20 heat-defeating tips from the NT for soft Southerners
My mum phones me from Sydney the other day. “It’s sooooo hot,’’ she moans.
“The air is so humid, I can’t even go outside!
“I’ve shut up the whole house and closed all the blinds to keep it cool.
“I couldn’t use the oven, it made the house too hot.
“And I had to have a cold shower last night.
“It was so hot I couldn’t even sleep!
“Oh the humidity!’‘
Often when my mum says this, it’s in conditions that would be considered jumper weather for a Territorian.
But as temps in the southern states soared beyond 40 degrees recently, for a change she actually had legitimate grounds for her climatic grumble.
Welcome to our world, suckers. Now it’s not just Darwin that’s bringing sweaty back back.
Still, come on, it’s been about 10 days. We northerners endure weather that feels like a microwaved blanket has punched us in the face almost every day of the year.
You can’t use the oven? I live in an oven! You had a cold shower? Our pipes are so sun-exposed, I can’t have a cool one even if I try!
We Top Enders are well-versed in weather-related survival tactics, like how to eat a Paddle Pop in under 15 seconds, and how to build a respectable wardrobe out of only sleeveless garments.
As a result, I think Territorians should offer the southern states some counselling to get them through these warm weeks. The other day I heard a woman in Adelaide had to drink an iced coffee. Clearly they are suffering.
It’s only fair we share some of our secrets on how to conciliate the clammy climate with those sweltering civilians over our borders.
So, here are my Top 20 Heat-Defeating Tips From Territorians On How Soft Cock Southerners Can Survive and Thrive In Extreme Temperatures. These are also a handy reminder for northerners suffering through one of our steamiest and long-lasting not-so-wet wet seasons. (Note: some are sensible suggestions and actual methods used by tropics-dwellers; most are not).
1. If you don’t already have one, get a job in large office block that comes with icy air-con they pay you to sit in.
2. Try to spend most of your day in the shower.
3. Make friends with people who have a pool and use what little energy you have inventing excuses to pop around to their place.
4. Turn the air-con in your car on prematurely, say, 20 minutes before you have to go anywhere. If your car doesn’t have air-con, remove the windscreen. Or just park it in the western suburbs until someone smashes it in for you.
5. Instead of rushing through the supermarket, take your time examining the nutritional information in the dairy section. It’s time to find out what the heck `“permeate-free’’ means.
6. If you can put up with the disapproving stares and possible loitering charges, relocate any planned social events to the walk-in beer fridge at the bottlo.
7. Head to the cinema. Although they make you want to self-harm, The Hobbit and Les Miserable are currently screening. This double feature equals about 10 hours of good quality air-con.
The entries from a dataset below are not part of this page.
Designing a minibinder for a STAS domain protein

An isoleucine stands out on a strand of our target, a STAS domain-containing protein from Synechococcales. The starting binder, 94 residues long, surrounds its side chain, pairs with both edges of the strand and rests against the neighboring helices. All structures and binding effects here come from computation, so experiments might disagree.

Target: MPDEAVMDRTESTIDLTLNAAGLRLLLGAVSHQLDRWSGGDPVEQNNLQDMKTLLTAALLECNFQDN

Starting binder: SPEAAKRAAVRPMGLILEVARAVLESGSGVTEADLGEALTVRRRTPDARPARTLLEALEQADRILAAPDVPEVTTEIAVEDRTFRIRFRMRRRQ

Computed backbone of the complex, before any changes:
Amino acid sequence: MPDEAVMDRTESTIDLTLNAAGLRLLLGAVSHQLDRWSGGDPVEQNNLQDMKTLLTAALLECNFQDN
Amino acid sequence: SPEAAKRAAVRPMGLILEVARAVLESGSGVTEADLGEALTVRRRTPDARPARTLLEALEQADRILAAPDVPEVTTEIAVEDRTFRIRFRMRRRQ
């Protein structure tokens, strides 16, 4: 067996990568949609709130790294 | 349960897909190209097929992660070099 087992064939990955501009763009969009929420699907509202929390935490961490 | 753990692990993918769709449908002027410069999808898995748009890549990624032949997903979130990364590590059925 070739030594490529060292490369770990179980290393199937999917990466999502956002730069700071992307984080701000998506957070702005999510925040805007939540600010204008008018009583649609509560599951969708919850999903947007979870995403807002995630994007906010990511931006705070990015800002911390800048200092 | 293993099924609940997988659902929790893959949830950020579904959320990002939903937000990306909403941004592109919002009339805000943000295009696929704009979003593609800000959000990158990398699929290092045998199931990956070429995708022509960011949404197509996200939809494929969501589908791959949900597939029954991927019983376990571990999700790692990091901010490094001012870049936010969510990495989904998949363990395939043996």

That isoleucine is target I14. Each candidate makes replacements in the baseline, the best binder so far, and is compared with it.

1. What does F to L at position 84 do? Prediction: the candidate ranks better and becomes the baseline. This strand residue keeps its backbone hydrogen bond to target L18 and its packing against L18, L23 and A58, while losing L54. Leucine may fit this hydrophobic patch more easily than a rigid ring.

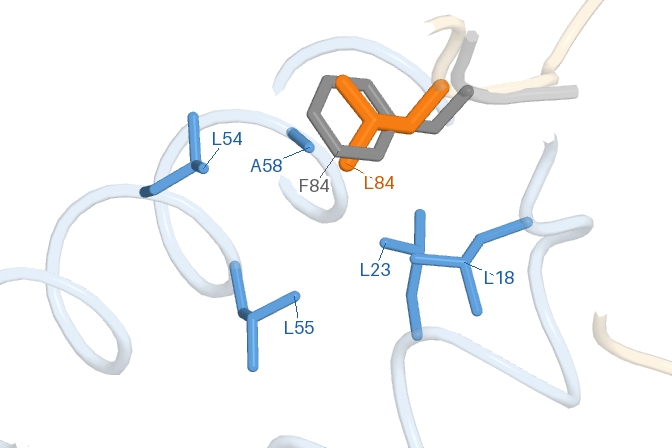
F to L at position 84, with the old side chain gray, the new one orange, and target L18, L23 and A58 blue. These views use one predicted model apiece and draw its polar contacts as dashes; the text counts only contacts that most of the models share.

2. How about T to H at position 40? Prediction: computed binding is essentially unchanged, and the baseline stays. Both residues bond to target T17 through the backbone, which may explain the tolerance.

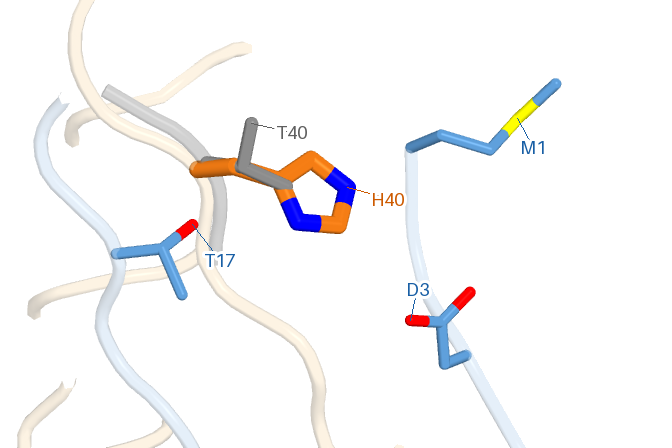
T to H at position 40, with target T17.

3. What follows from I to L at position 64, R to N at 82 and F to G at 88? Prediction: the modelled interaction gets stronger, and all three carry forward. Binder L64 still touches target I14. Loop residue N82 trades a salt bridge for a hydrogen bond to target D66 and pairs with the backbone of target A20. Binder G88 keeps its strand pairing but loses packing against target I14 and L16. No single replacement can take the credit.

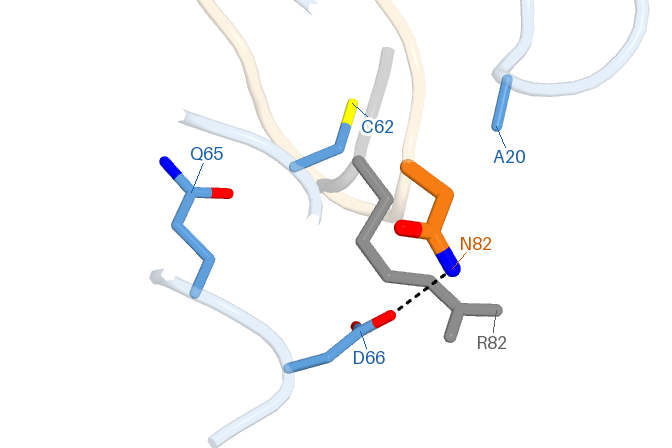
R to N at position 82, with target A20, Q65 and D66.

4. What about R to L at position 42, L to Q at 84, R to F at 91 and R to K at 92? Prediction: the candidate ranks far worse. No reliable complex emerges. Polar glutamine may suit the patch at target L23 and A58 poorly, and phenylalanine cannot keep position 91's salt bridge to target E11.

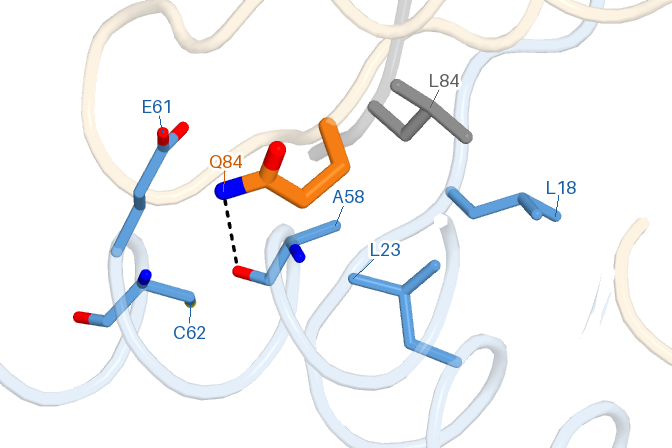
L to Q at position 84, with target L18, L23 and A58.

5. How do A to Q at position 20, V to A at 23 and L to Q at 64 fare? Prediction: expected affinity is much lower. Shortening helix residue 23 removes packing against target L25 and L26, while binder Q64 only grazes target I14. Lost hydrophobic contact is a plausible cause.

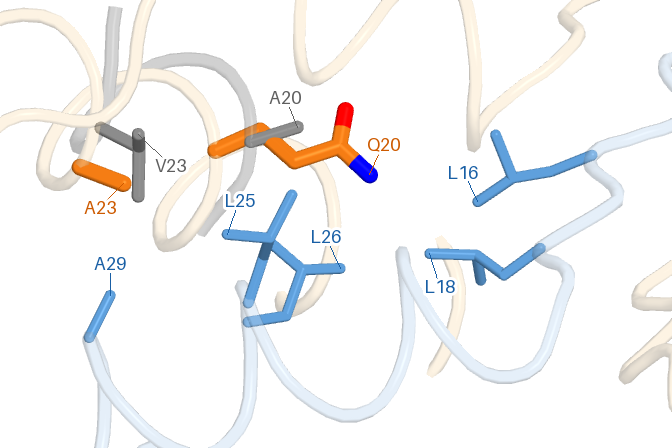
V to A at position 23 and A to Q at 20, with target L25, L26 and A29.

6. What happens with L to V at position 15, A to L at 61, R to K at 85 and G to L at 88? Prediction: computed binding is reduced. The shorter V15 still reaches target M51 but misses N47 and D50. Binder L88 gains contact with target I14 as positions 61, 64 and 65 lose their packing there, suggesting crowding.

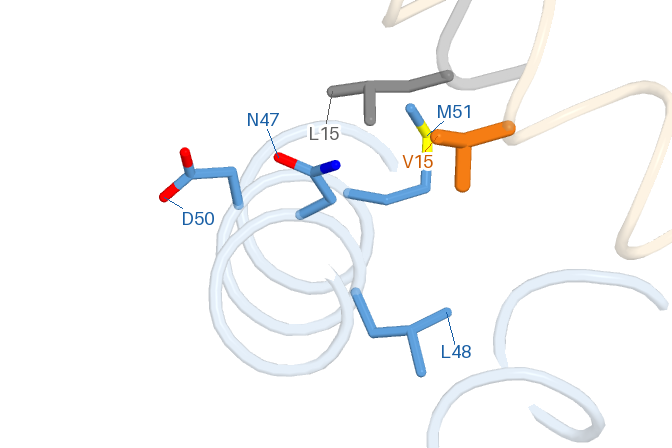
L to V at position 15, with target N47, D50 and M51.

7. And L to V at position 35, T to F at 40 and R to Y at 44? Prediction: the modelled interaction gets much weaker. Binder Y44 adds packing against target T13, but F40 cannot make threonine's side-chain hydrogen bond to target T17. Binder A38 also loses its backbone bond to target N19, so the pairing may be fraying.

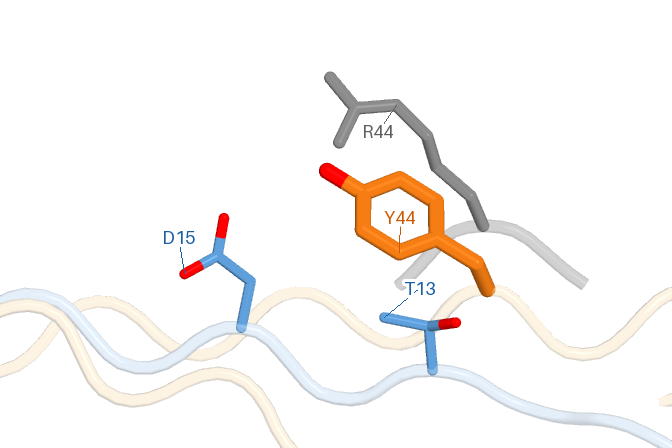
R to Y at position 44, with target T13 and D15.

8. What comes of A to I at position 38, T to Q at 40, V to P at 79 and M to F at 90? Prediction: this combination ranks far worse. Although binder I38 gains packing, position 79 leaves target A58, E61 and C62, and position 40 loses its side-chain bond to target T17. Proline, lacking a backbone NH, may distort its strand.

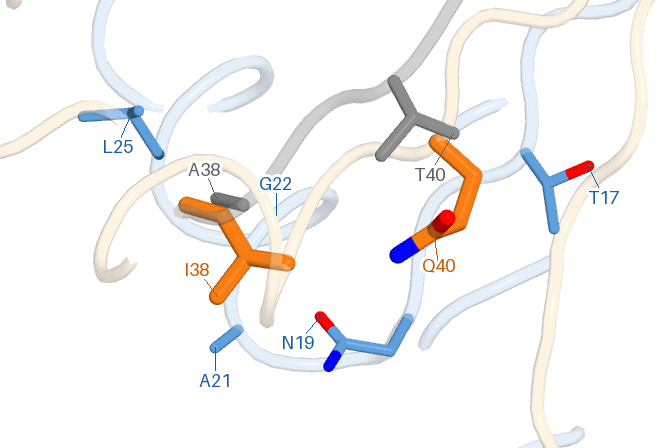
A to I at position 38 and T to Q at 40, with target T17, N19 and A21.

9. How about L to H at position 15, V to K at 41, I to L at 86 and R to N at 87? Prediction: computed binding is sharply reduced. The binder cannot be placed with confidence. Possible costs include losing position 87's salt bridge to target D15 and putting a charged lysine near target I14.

8. Seek out other public places with air-conditioning that you can hang out. For example, shopping centres, hospitals, or the morgue.
9. Remove all your clothes. In the Territory it doesn’t even need to be particularly hot for people to embrace this idea. If attending a formal occasion, a mankini may be required - make sure to select your ‘going out’ one.
10. Hot air rises, so if you are a tall person, try walking crouched down or rolling to get from one place to another, or even around your home. Every NT apartment without exception has a white-tiled floor which can be quite nice to lie on earlier in the day.
11. Examine all fabrics you plan on wearing before you go out - velvet, satin, velour and leather are out. Throw out all shoes that aren’t thongs.
12. Change your food intake to suit the climate. Exist on a diet of only Zooper Doopers and Frosty Fruits eaten at break-neck speed.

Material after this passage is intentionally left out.